A billion women on the planet, and he had to fall for the one who used his masculine ego for machete practice? “Trust me. It was.”

“But I always thought you didn’t even like me—”

“Um, Nik, that’s not remotely true.”

Instead of that comment reassuring her, it seemed to cause more mental wheels to spin in her mind. She seemed to sink even deeper in that office chair. A flush of guilt splashed her cheeks with color. “Oh, God. Look, I have to face this, so I just you want you to be honest with me. What did I do? Throw myself at you at that party? Put you in a position where you couldn’t say no because I was the boss?”

“Nicole, that’s not at all how it happened.”

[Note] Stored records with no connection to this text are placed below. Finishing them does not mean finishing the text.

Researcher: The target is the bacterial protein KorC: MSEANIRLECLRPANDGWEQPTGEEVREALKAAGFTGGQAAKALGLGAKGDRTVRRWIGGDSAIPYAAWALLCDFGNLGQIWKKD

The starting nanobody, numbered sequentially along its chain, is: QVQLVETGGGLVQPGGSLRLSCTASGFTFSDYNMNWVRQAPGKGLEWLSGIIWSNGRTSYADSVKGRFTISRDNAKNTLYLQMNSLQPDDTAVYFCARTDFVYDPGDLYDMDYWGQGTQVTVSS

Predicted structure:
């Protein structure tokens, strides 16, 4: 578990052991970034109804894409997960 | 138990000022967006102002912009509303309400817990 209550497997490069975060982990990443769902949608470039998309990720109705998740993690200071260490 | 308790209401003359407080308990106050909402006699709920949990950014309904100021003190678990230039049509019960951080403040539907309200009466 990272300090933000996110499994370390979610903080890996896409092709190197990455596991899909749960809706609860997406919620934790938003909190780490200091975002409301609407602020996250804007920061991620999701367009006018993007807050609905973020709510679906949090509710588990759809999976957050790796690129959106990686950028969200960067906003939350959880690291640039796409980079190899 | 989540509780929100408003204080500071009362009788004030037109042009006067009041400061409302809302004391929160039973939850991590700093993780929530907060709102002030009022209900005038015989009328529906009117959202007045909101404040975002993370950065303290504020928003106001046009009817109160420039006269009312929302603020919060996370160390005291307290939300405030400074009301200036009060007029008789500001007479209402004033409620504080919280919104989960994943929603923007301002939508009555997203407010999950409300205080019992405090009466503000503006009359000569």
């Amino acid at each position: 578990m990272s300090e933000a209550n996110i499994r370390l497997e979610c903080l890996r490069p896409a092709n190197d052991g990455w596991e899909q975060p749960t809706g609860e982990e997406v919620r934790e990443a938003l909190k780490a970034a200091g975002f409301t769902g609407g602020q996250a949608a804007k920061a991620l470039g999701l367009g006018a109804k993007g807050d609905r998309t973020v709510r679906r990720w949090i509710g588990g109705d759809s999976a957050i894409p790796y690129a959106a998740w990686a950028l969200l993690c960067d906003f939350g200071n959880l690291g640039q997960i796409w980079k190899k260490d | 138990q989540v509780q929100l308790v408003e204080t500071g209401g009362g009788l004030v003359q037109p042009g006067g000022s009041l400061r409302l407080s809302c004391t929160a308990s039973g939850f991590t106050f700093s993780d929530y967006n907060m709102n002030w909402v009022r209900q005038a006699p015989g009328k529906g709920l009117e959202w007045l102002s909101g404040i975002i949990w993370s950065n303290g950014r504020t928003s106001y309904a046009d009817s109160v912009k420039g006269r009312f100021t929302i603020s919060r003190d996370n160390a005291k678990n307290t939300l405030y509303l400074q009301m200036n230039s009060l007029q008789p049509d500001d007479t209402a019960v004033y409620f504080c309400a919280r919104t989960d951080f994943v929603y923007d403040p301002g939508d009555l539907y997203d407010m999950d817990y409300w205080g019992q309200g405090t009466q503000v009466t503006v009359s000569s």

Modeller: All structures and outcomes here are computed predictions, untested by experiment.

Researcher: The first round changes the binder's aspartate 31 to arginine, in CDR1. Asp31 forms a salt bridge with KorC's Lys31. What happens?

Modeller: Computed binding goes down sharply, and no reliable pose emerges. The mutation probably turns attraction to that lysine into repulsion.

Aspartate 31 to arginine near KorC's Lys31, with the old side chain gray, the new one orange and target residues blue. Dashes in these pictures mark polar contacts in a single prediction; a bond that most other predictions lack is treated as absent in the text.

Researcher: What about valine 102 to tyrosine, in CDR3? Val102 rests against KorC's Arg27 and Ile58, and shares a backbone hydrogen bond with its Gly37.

“Then how did it happen? And why didn’t you ever say anything to me long before this?”

Mitch rubbed an exasperated hand at the back of his neck. For almost three months, he’d have given gold for those questions to come up. He’d had to battle every grain in his character to shut up, when his nature was to charge into a problem and confront it head-on. It was only for her sake—ever—that he’d been silent.

Now, though, blurting out the plain truth wasn’t that simple. He was painfully conscious that how he handled the situation could either open doors—for her, for him, for the two of them—or permanently close them. Somehow, he had to buy himself some thinking time.